Non-contact thermometer behavior of (Y 0.5 In 0.5 ) 2 O 3 :Yb 3+ ,Er 3+ solid solution.

Oxides are physically and chemically stable. Non-contact thermometer-Yb 3+ -Er 3+ ions co-doped solid solution (Y 0.5 In 0.5 ) 2 O 3 , is prepared by the regular solid method. The structural results obtained by XRD indicate that a pure phase solid solution (Y 0.5 In 0.5 ) 2 O 3 has been obtained. The solid solution (Y 0.5 In 0.5 ) 2 O 3 has a similar crystal structure, especially Y 2 O 3 and In 2 O 3 with the same space group ( Ia 3̄).

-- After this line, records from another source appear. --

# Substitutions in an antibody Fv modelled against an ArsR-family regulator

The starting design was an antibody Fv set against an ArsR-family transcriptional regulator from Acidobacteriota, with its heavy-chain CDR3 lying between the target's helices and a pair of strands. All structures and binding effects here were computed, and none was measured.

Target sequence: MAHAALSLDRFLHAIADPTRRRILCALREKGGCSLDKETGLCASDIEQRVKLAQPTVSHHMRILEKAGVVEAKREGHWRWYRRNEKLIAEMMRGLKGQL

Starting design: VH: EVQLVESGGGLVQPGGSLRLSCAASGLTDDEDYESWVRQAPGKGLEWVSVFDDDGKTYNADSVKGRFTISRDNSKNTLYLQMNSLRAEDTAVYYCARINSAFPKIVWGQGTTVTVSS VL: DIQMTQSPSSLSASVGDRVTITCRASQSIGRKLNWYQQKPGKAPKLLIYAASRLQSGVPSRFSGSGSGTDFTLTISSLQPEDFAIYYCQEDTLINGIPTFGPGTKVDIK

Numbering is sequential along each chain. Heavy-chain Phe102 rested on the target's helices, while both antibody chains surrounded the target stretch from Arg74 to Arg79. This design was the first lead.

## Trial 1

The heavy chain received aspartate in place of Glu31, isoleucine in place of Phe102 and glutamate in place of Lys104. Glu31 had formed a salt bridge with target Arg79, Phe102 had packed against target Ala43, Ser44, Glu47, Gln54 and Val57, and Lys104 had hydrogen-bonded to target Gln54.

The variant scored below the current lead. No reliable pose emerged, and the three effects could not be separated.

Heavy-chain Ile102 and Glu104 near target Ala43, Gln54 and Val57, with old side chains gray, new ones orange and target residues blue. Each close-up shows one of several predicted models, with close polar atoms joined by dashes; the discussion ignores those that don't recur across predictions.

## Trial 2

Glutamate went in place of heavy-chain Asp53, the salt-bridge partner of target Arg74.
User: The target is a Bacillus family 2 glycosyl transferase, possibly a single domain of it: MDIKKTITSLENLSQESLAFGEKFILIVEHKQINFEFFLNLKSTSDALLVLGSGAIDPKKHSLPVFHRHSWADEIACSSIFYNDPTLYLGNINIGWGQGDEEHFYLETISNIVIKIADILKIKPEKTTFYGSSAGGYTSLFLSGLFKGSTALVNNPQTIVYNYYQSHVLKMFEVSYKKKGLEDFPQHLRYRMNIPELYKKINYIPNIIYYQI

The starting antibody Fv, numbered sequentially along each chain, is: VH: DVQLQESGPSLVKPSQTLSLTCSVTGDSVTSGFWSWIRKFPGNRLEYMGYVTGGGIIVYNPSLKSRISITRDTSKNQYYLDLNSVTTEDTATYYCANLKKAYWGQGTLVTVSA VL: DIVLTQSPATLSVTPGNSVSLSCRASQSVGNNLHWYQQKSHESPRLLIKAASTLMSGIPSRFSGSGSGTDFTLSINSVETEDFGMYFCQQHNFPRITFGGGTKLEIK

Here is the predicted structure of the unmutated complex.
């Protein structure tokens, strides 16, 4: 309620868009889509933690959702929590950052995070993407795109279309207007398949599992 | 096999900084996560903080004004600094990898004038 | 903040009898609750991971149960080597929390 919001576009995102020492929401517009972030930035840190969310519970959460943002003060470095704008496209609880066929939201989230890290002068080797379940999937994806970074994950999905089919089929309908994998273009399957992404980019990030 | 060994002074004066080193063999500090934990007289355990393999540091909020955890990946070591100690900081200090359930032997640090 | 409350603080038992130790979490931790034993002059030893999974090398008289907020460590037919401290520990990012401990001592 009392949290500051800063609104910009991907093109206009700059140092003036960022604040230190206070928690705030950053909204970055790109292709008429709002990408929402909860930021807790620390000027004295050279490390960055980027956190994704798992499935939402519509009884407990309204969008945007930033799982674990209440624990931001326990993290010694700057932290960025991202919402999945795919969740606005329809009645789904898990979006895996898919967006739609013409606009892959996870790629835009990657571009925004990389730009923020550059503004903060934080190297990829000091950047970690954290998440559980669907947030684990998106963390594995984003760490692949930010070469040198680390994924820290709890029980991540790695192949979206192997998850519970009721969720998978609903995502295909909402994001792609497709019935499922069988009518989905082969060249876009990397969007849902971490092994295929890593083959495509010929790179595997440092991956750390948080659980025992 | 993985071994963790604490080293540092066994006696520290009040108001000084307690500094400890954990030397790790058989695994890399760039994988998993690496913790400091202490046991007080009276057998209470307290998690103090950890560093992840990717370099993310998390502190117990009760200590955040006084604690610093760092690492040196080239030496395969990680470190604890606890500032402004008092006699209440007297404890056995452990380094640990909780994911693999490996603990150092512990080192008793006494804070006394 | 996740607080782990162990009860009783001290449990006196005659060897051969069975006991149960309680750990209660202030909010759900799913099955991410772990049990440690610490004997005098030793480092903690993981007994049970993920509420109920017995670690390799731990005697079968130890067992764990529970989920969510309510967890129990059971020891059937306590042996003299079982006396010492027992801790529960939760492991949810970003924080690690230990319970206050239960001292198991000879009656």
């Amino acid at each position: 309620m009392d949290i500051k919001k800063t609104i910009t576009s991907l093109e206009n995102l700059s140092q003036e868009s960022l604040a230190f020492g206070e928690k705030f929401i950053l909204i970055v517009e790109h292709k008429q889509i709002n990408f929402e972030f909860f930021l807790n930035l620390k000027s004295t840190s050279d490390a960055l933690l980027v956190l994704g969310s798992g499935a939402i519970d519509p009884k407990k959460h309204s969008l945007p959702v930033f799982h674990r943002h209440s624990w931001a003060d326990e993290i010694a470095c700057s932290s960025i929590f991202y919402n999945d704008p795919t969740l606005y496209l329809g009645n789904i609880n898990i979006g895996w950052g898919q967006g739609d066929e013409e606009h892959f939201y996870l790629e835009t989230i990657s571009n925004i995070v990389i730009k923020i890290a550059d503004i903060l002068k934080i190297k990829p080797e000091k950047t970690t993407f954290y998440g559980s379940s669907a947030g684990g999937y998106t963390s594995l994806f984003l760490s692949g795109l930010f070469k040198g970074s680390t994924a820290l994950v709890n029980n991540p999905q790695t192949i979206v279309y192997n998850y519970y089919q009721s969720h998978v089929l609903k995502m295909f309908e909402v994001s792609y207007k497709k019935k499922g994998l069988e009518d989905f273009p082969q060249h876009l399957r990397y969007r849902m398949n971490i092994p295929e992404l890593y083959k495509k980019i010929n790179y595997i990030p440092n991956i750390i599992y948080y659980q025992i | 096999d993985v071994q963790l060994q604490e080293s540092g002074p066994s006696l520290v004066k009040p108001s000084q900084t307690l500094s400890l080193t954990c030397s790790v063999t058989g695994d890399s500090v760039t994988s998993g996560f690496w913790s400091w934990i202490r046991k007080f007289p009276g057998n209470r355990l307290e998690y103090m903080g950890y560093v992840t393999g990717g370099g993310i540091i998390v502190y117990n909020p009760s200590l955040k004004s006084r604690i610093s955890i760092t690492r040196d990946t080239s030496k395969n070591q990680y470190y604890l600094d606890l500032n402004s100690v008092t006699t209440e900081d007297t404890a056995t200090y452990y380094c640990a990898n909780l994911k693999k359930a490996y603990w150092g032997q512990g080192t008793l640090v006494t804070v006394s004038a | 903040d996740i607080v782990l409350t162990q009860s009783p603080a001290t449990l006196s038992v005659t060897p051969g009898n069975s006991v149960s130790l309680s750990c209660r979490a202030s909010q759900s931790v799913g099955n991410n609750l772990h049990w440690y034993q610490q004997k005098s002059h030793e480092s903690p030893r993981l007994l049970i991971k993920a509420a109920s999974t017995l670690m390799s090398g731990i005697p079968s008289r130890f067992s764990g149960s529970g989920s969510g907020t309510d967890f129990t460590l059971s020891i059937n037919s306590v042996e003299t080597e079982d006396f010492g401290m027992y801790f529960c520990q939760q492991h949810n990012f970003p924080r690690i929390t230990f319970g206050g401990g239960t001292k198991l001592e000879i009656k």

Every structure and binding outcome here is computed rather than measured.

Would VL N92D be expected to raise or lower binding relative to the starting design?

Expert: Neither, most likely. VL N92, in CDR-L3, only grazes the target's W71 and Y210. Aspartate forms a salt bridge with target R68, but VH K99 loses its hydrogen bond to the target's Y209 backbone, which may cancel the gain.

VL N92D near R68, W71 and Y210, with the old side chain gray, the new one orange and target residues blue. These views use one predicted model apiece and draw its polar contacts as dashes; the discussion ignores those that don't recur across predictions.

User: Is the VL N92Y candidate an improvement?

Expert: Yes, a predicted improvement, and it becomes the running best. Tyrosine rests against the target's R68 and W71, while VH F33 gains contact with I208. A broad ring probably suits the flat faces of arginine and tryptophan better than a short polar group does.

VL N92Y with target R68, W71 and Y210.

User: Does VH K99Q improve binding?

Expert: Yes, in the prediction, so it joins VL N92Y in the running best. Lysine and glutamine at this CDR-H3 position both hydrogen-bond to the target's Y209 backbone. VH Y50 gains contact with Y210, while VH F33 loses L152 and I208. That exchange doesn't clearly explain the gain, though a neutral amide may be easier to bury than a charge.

Green emission from 500 to 600 nm is due to Er 3+ 4f-4f transitions: 4 S 3/2 → 4 I 15/2 at 567 nm and 2 H 11/2 → 4 I 15/2 at 528 nm. Red emissions from 630 to 720 nm are attributed to Er 3+ : 4 F 9/2 → 4 I 15/2 . UC luminescence changes greatly with laser diode power and Er 3+ and Yb 3+ content. Furthermore, the two-photon process is confirmed to be dominant between Yb 3+ and Er 3+ in oxide solid solution (Y 0.5 In 0.5 ) 2 O 3 . Optical temperature sensitivity is also investigated systematically in order to explore the application of the oxide solid solution (Y 0.5 In 0.5 ) 2 O 3 . The temperature-dependent green fluorescence at 528 and 567 nm was investigated with the range of 313-573 K. 0.316% K -1 is the maximum absolute sensitivity at 503 K, which is higher than most Yb 3+ /Er 3+ co-doped systems. In addition, the solid solution (Y 0.5 In 0.5 ) 2 O 3 :Yb 3+ ,Er 3+ has better thermal stability and stronger UC emission than a simple substance with excellent temperature sensing performance. It indicates that Yb 3+ -Er 3+ ions co-doped (Y 0.5 In 0.5 ) 2 O 3 solid solution is a good candidate for optical temperature sensing.